■ **TASK TO CARRY OUT**: Copy word for word the lines from the start of the records through the line that contains "structure tokens, strides", both included.

■ **TASK DATA**:
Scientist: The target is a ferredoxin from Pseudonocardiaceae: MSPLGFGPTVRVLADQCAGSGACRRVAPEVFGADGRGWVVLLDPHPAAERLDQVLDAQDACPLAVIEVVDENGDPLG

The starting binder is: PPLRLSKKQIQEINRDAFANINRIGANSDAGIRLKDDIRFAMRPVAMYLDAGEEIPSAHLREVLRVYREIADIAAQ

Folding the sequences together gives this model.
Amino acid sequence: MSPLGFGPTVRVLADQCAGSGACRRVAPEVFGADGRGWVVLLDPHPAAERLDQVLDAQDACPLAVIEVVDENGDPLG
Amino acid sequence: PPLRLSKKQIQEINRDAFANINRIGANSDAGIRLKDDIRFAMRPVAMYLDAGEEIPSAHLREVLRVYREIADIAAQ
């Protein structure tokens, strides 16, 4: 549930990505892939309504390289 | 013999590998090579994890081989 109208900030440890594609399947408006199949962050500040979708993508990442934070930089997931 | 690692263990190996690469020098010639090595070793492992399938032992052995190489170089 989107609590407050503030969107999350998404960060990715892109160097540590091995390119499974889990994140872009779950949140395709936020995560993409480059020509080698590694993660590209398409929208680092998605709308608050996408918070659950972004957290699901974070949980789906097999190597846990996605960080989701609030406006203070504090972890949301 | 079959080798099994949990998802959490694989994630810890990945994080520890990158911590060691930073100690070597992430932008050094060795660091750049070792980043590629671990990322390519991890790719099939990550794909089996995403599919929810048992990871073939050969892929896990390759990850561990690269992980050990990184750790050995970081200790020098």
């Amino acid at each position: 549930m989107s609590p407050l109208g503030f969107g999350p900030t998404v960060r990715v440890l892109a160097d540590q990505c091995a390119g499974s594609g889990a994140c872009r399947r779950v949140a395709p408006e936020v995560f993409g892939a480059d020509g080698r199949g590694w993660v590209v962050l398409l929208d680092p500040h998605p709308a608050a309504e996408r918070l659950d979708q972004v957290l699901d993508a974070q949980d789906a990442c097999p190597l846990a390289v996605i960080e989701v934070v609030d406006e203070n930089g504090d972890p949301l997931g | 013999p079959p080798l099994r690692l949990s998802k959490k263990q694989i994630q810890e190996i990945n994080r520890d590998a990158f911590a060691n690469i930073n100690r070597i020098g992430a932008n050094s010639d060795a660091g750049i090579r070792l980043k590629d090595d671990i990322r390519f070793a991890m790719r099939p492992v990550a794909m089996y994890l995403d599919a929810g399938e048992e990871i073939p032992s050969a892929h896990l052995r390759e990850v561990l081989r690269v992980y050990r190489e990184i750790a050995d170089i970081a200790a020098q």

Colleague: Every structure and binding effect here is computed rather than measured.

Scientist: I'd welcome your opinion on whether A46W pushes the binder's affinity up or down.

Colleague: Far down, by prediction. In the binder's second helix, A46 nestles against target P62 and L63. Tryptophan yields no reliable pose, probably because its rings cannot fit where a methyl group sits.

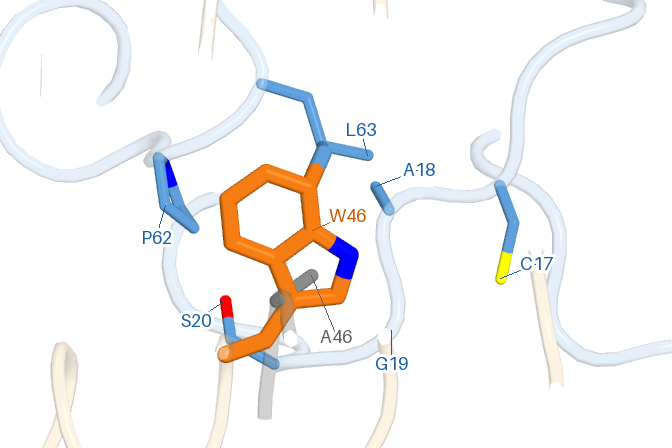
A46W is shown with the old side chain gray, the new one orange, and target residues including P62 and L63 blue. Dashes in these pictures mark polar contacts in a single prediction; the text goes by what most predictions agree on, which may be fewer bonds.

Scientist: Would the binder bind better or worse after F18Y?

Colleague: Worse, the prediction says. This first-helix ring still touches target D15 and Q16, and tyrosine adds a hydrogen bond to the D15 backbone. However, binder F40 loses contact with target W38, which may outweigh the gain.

■ **ANSWER SPACE**:
Scientist: The target is a ferredoxin from Pseudonocardiaceae: MSPLGFGPTVRVLADQCAGSGACRRVAPEVFGADGRGWVVLLDPHPAAERLDQVLDAQDACPLAVIEVVDENGDPLG

The starting binder is: PPLRLSKKQIQEINRDAFANINRIGANSDAGIRLKDDIRFAMRPVAMYLDAGEEIPSAHLREVLRVYREIADIAAQ

Folding the sequences together gives this model.
Amino acid sequence: MSPLGFGPTVRVLADQCAGSGACRRVAPEVFGADGRGWVVLLDPHPAAERLDQVLDAQDACPLAVIEVVDENGDPLG
Amino acid sequence: PPLRLSKKQIQEINRDAFANINRIGANSDAGIRLKDDIRFAMRPVAMYLDAGEEIPSAHLREVLRVYREIADIAAQ
């Protein structure tokens, strides 16, 4: 549930990505892939309504390289 | 013999590998090579994890081989 109208900030440890594609399947408006199949962050500040979708993508990442934070930089997931 | 690692263990190996690469020098010639090595070793492992399938032992052995190489170089 989107609590407050503030969107999350998404960060990715892109160097540590091995390119499974889990994140872009779950949140395709936020995560993409480059020509080698590694993660590209398409929208680092998605709308608050996408918070659950972004957290699901974070949980789906097999190597846990996605960080989701609030406006203070504090972890949301 | 079959080798099994949990998802959490694989994630810890990945994080520890990158911590060691930073100690070597992430932008050094060795660091750049070792980043590629671990990322390519991890790719099939990550794909089996995403599919929810048992990871073939050969892929896990390759990850561990690269992980050990990184750790050995970081200790020098």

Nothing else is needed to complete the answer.